* About this task *
Down to the last line below, repeat the entries word for word and drop the pictures.

(Data items)

►

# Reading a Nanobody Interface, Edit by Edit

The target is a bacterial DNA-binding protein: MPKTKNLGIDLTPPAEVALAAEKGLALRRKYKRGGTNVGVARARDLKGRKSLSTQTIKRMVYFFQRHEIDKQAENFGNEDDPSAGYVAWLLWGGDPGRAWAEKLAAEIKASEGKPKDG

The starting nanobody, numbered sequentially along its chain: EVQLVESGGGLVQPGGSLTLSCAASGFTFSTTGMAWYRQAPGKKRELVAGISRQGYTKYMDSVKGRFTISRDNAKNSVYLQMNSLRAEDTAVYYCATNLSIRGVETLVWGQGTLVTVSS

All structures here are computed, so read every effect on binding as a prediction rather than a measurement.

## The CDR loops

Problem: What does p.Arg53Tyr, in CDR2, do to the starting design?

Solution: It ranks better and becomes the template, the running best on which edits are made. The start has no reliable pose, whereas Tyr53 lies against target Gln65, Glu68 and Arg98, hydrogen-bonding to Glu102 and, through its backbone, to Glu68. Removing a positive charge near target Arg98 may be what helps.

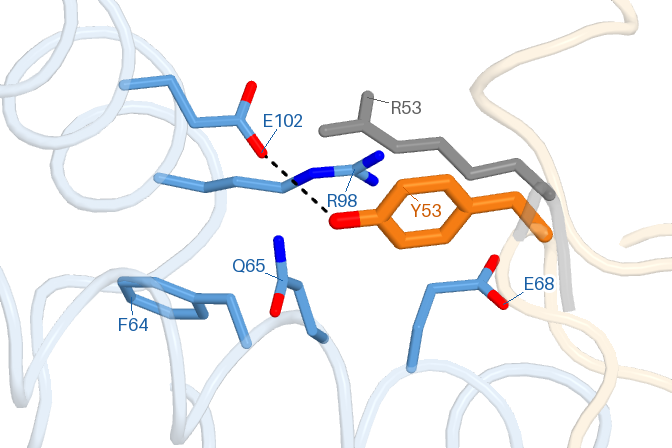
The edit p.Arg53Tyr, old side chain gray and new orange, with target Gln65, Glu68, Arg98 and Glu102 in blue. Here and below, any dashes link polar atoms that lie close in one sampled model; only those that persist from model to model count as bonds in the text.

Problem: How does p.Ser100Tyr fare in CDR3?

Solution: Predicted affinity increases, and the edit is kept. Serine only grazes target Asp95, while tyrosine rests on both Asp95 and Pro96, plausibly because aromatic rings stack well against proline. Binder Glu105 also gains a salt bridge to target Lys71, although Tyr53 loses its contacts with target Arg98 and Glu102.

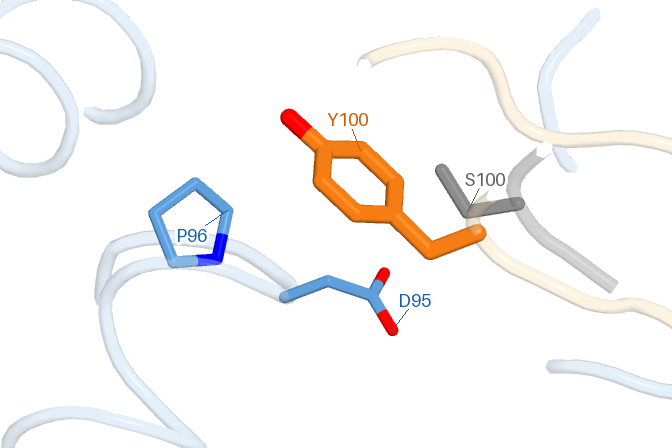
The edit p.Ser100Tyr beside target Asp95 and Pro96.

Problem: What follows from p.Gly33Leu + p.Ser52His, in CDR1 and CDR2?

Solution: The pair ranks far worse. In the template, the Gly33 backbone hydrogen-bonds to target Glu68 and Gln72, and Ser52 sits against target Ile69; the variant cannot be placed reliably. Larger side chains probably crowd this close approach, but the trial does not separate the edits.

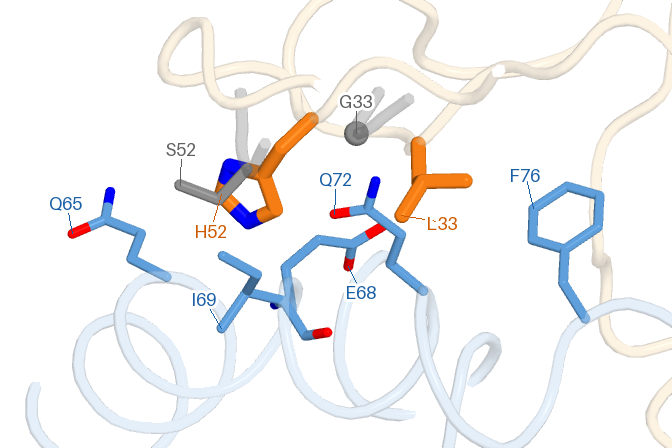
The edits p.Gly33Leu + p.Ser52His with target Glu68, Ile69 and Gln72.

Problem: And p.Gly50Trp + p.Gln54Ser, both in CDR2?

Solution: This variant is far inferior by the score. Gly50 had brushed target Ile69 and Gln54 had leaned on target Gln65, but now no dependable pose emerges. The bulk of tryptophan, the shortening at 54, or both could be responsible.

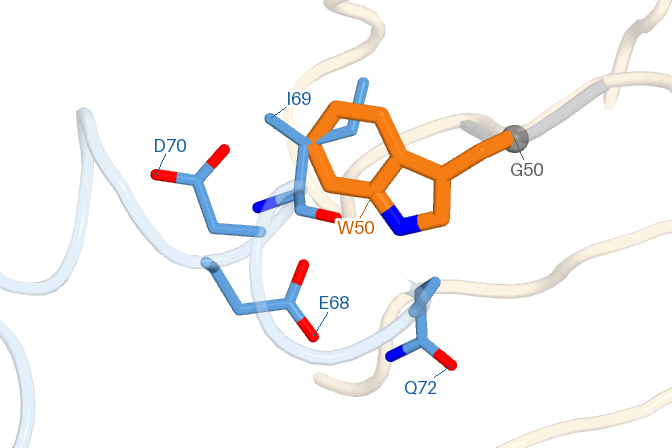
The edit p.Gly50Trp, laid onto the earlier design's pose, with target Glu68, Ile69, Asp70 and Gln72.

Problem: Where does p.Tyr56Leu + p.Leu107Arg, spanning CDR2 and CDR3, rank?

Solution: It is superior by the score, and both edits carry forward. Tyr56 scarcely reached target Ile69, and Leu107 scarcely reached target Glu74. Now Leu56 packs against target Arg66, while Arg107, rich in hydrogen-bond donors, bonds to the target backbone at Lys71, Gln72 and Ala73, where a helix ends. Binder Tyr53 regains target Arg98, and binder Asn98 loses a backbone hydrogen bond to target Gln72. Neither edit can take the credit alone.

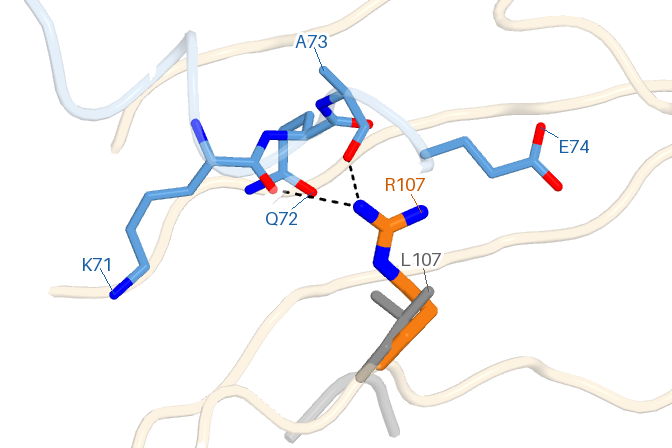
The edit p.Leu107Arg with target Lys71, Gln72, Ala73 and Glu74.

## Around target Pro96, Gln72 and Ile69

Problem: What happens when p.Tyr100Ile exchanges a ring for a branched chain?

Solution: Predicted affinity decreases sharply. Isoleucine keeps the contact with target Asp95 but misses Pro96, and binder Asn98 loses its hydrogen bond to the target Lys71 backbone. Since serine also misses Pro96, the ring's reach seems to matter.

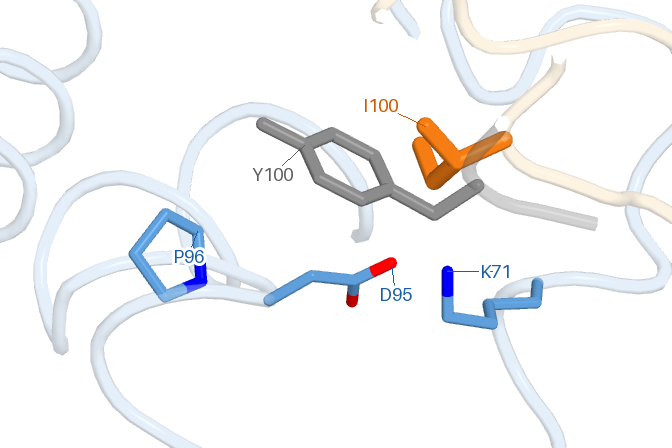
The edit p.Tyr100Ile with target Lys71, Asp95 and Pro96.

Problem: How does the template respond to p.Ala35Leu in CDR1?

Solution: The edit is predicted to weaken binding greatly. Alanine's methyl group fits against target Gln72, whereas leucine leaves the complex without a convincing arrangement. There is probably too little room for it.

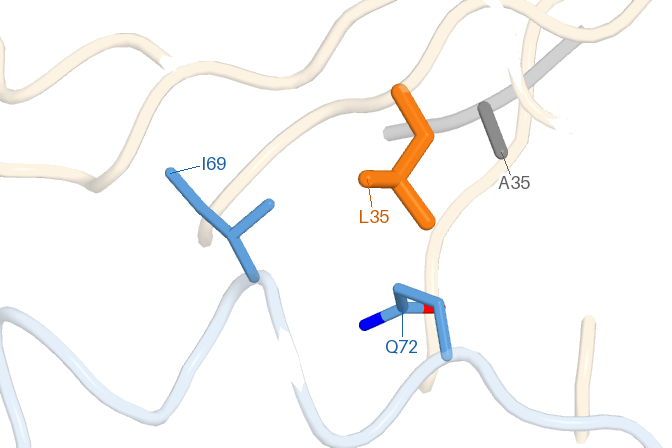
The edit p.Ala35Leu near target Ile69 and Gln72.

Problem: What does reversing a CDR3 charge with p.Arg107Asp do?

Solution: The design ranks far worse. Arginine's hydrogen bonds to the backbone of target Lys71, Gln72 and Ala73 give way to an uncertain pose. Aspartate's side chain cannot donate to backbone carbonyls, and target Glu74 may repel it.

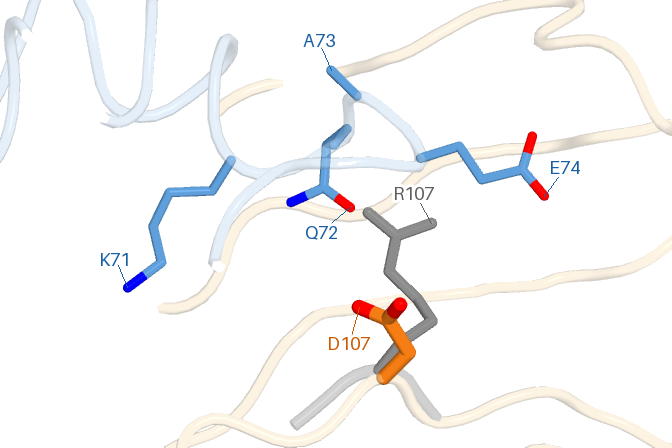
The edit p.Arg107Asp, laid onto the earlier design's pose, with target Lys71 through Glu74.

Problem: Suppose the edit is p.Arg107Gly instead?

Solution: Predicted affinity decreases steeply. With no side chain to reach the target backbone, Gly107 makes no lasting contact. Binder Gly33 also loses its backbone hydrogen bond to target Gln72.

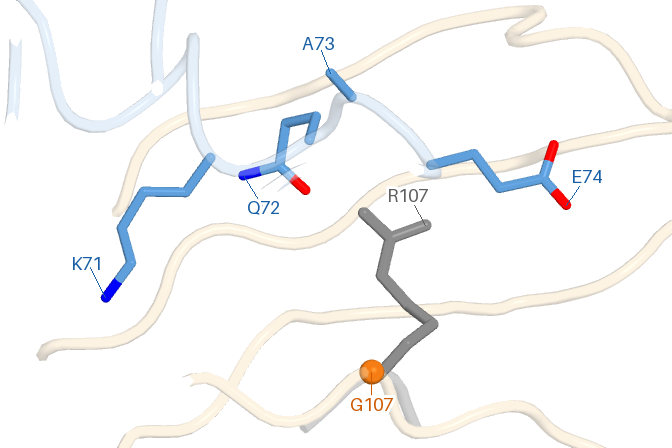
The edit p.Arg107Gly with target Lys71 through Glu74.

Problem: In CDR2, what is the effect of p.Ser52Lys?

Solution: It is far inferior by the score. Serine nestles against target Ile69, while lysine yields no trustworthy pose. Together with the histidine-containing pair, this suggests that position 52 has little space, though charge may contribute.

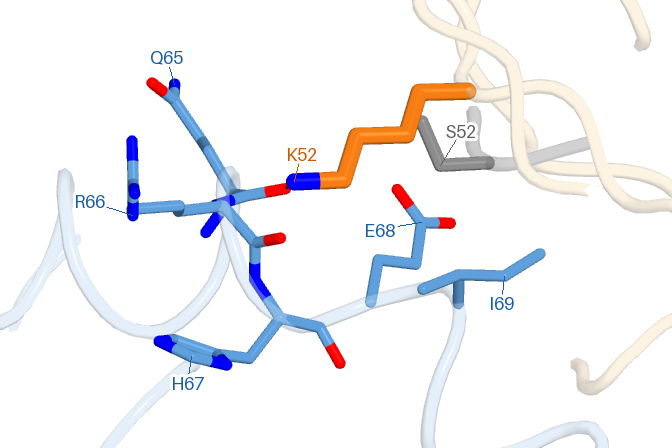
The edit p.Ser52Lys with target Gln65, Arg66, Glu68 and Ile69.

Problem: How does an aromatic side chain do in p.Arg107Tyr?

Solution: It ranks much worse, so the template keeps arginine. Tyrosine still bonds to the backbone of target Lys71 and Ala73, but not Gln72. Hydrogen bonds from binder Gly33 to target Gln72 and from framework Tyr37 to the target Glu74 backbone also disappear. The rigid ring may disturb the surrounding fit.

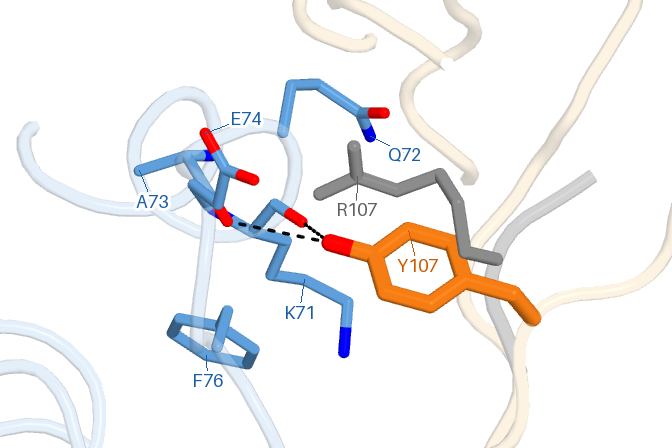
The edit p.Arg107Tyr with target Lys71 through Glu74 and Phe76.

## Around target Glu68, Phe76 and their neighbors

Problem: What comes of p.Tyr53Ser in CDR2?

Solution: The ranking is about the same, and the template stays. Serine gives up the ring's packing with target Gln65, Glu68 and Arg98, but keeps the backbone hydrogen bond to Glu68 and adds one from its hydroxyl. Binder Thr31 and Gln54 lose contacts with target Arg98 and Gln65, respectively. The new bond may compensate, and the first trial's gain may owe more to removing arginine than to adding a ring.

◄

* Response to the task *
# Reading a Nanobody Interface, Edit by Edit

The target is a bacterial DNA-binding protein: MPKTKNLGIDLTPPAEVALAAEKGLALRRKYKRGGTNVGVARARDLKGRKSLSTQTIKRMVYFFQRHEIDKQAENFGNEDDPSAGYVAWLLWGGDPGRAWAEKLAAEIKASEGKPKDG

The starting nanobody, numbered sequentially along its chain: EVQLVESGGGLVQPGGSLTLSCAASGFTFSTTGMAWYRQAPGKKRELVAGISRQGYTKYMDSVKGRFTISRDNAKNSVYLQMNSLRAEDTAVYYCATNLSIRGVETLVWGQGTLVTVSS

All structures here are computed, so read every effect on binding as a prediction rather than a measurement.

## The CDR loops

Problem: What does p.Arg53Tyr, in CDR2, do to the starting design?

Solution: It ranks better and becomes the template, the running best on which edits are made. The start has no reliable pose, whereas Tyr53 lies against target Gln65, Glu68 and Arg98, hydrogen-bonding to Glu102 and, through its backbone, to Glu68. Removing a positive charge near target Arg98 may be what helps.

The edit p.Arg53Tyr, old side chain gray and new orange, with target Gln65, Glu68, Arg98 and Glu102 in blue. Here and below, any dashes link polar atoms that lie close in one sampled model; only those that persist from model to model count as bonds in the text.

Problem: How does p.Ser100Tyr fare in CDR3?

Solution: Predicted affinity increases, and the edit is kept. Serine only grazes target Asp95, while tyrosine rests on both Asp95 and Pro96, plausibly because aromatic rings stack well against proline. Binder Glu105 also gains a salt bridge to target Lys71, although Tyr53 loses its contacts with target Arg98 and Glu102.

The edit p.Ser100Tyr beside target Asp95 and Pro96.

Problem: What follows from p.Gly33Leu + p.Ser52His, in CDR1 and CDR2?

Solution: The pair ranks far worse. In the template, the Gly33 backbone hydrogen-bonds to target Glu68 and Gln72, and Ser52 sits against target Ile69; the variant cannot be placed reliably. Larger side chains probably crowd this close approach, but the trial does not separate the edits.

The edits p.Gly33Leu + p.Ser52His with target Glu68, Ile69 and Gln72.

Problem: And p.Gly50Trp + p.Gln54Ser, both in CDR2?

Solution: This variant is far inferior by the score. Gly50 had brushed target Ile69 and Gln54 had leaned on target Gln65, but now no dependable pose emerges. The bulk of tryptophan, the shortening at 54, or both could be responsible.

The edit p.Gly50Trp, laid onto the earlier design's pose, with target Glu68, Ile69, Asp70 and Gln72.

Problem: Where does p.Tyr56Leu + p.Leu107Arg, spanning CDR2 and CDR3, rank?

Solution: It is superior by the score, and both edits carry forward. Tyr56 scarcely reached target Ile69, and Leu107 scarcely reached target Glu74. Now Leu56 packs against target Arg66, while Arg107, rich in hydrogen-bond donors, bonds to the target backbone at Lys71, Gln72 and Ala73, where a helix ends. Binder Tyr53 regains target Arg98, and binder Asn98 loses a backbone hydrogen bond to target Gln72. Neither edit can take the credit alone.

The edit p.Leu107Arg with target Lys71, Gln72, Ala73 and Glu74.

## Around target Pro96, Gln72 and Ile69

Problem: What happens when p.Tyr100Ile exchanges a ring for a branched chain?

Solution: Predicted affinity decreases sharply. Isoleucine keeps the contact with target Asp95 but misses Pro96, and binder Asn98 loses its hydrogen bond to the target Lys71 backbone. Since serine also misses Pro96, the ring's reach seems to matter.

The edit p.Tyr100Ile with target Lys71, Asp95 and Pro96.

Problem: How does the template respond to p.Ala35Leu in CDR1?

Solution: The edit is predicted to weaken binding greatly. Alanine's methyl group fits against target Gln72, whereas leucine leaves the complex without a convincing arrangement. There is probably too little room for it.

The edit p.Ala35Leu near target Ile69 and Gln72.

Problem: What does reversing a CDR3 charge with p.Arg107Asp do?

Solution: The design ranks far worse. Arginine's hydrogen bonds to the backbone of target Lys71, Gln72 and Ala73 give way to an uncertain pose. Aspartate's side chain cannot donate to backbone carbonyls, and target Glu74 may repel it.

The edit p.Arg107Asp, laid onto the earlier design's pose, with target Lys71 through Glu74.

Problem: Suppose the edit is p.Arg107Gly instead?

Solution: Predicted affinity decreases steeply. With no side chain to reach the target backbone, Gly107 makes no lasting contact. Binder Gly33 also loses its backbone hydrogen bond to target Gln72.

The edit p.Arg107Gly with target Lys71 through Glu74.

Problem: In CDR2, what is the effect of p.Ser52Lys?

Solution: It is far inferior by the score. Serine nestles against target Ile69, while lysine yields no trustworthy pose. Together with the histidine-containing pair, this suggests that position 52 has little space, though charge may contribute.

The edit p.Ser52Lys with target Gln65, Arg66, Glu68 and Ile69.

Problem: How does an aromatic side chain do in p.Arg107Tyr?

Solution: It ranks much worse, so the template keeps arginine. Tyrosine still bonds to the backbone of target Lys71 and Ala73, but not Gln72. Hydrogen bonds from binder Gly33 to target Gln72 and from framework Tyr37 to the target Glu74 backbone also disappear. The rigid ring may disturb the surrounding fit.

The edit p.Arg107Tyr with target Lys71 through Glu74 and Phe76.

## Around target Glu68, Phe76 and their neighbors

Problem: What comes of p.Tyr53Ser in CDR2?

Solution: The ranking is about the same, and the template stays. Serine gives up the ring's packing with target Gln65, Glu68 and Arg98, but keeps the backbone hydrogen bond to Glu68 and adds one from its hydroxyl. Binder Thr31 and Gln54 lose contacts with target Arg98 and Gln65, respectively. The new bond may compensate, and the first trial's gain may owe more to removing arginine than to adding a ring.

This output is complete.